There is much epidemiological, and some animal exposure studies, evidence that EDCs are associated with several uterine disorders however they receive less attention than ovarian conditions associated with EDC exposure. In addition, mechanistic studies of how different EDCs impact uterine development and function are severely lacking. One key question that is raised is that since the endometrium functionalis is shed each month with menstruation how these conditions persist in the absence of continued EDC exposure. This raised the question as to whether there was evidence for epigenetic regulation in the endometrium basalis of women with these different conditions as a result of EDC exposure. Indeed, this is a woefully understudied area of both EDC and uterine biology.

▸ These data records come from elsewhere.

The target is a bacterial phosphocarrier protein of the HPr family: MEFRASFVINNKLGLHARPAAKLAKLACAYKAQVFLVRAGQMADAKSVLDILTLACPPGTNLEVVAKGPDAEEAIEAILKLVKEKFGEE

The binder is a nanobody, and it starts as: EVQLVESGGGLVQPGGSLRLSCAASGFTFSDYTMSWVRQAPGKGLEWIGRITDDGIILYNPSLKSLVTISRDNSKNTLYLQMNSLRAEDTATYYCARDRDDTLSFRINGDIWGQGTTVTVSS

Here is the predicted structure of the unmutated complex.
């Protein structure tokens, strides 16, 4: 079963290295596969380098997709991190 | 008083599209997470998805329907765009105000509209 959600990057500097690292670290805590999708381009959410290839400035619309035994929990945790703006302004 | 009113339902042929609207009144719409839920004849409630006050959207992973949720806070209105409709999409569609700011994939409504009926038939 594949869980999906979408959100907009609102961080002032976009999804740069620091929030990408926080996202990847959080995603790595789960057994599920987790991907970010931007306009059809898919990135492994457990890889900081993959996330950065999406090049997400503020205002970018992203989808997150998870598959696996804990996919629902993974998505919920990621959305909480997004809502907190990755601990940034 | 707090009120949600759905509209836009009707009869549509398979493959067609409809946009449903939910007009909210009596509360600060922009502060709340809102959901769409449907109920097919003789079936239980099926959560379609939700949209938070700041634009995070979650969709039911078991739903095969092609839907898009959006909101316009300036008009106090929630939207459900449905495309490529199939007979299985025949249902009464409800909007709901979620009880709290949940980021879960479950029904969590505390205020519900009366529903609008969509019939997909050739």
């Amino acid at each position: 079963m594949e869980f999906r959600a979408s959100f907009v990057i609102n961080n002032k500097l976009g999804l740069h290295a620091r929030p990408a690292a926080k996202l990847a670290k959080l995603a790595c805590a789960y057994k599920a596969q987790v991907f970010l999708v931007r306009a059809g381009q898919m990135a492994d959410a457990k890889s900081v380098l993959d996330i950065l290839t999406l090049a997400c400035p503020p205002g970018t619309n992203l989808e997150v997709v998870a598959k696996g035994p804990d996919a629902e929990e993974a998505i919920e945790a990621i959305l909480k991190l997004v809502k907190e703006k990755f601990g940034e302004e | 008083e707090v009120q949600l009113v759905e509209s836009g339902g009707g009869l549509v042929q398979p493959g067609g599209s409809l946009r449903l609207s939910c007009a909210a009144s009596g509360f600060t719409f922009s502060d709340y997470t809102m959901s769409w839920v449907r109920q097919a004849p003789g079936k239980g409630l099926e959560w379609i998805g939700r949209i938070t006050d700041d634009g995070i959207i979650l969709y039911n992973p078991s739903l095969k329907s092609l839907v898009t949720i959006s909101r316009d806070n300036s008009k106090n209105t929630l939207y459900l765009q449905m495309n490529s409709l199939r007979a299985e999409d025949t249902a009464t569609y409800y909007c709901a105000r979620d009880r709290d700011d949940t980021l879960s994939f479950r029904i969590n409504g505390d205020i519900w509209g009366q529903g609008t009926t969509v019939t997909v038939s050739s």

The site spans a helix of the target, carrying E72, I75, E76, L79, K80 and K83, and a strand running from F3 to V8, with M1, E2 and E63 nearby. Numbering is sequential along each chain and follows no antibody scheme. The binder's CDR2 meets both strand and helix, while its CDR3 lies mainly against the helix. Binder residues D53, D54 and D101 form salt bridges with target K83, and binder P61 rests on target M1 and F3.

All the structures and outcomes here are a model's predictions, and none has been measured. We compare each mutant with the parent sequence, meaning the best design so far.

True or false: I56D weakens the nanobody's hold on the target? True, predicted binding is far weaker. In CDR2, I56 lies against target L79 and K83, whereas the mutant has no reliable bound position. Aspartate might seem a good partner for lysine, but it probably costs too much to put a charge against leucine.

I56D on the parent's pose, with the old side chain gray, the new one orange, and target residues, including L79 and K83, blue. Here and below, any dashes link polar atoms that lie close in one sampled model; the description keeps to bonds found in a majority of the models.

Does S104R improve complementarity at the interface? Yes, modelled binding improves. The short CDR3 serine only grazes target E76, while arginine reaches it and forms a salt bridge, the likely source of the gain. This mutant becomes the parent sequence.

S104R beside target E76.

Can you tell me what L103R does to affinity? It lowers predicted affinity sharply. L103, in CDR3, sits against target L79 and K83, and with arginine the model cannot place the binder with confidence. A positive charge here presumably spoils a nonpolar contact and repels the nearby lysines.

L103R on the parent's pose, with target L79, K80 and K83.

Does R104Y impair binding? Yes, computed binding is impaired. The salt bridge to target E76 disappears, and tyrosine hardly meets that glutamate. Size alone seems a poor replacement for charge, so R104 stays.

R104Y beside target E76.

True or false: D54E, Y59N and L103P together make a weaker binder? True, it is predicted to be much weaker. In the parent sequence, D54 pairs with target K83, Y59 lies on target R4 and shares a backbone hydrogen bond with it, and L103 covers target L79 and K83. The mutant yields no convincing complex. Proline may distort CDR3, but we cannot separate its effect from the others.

Found in many household and industrial products, endocrine disrupting chemicals or compounds (EDCs) are chemicals that, at certain doses, can interfere with the endocrine system in mammals. These disruptions can cause cancerous tumors, birth defects, and other developmental disorders. Any system in the body controlled by hormones can be affected by them. Female disorders are closely related to hormone imbalance, so endocrine disrupting chemicals can exert a negative impact on female reproduction. There have been several articles reviewing the relationship between EDCs and ovarian function [ 1 – 5 ], but fewer on their relationship to uterine function. Accumulating evidence has suggested that EDCs can induce epigenetic modulations [ 2 , 6 – 14 ], leading to gene expression changes and potentially causing female reproductive disorders, including atypical endometrial hyperplasia, female infertility, endometriosis, uterine fibroids, and recurrent pregnancy loss [ 8 , 12 , 15 – 17 ]. Many of the environmental endocrine disruptors have been shown to be involved in epigenetic regulation, including Bisphenol A (BPA), phthalates, dioxins, polychlorinated biphenyls (PCBs), and diethylstilbestrol (DES). There are three main mechanisms of epigenetic regulation triggered by environmental endocrine disruptors in utero-related female reproductive diseases: DNA methylation, histone modifications, and microRNA alterations. The signaling pathways involved in utero-related epigenetic regulation include but are not limited to the PI3K/AKT signaling pathway, the interaction between WDR5 and TET2, and the imprinted genes ASCL2 and HOXA10 [ 8 , 16 – 19 ]. Interestingly, for the study of the same imprinted gene, even for the same environmental endocrine disruptor, epigenetic regulation may go in diametrically opposite directions [ 19 – 21 ]. This is due to the complex biological activity of different EDCs that is related to the substance, dose, target, exposure window, and species-specific effects. Therefore, much research is required to fully understand the role of these ubiquitous toxins in women’s reproductive health. This article aims to review the current state of knowledge of how different EDCs contribute to the aetiology of uterine disease through epigenetic modifications. Evidence is taken from human epidemiological studies, in vitro cell based studies and in vivo animal studies.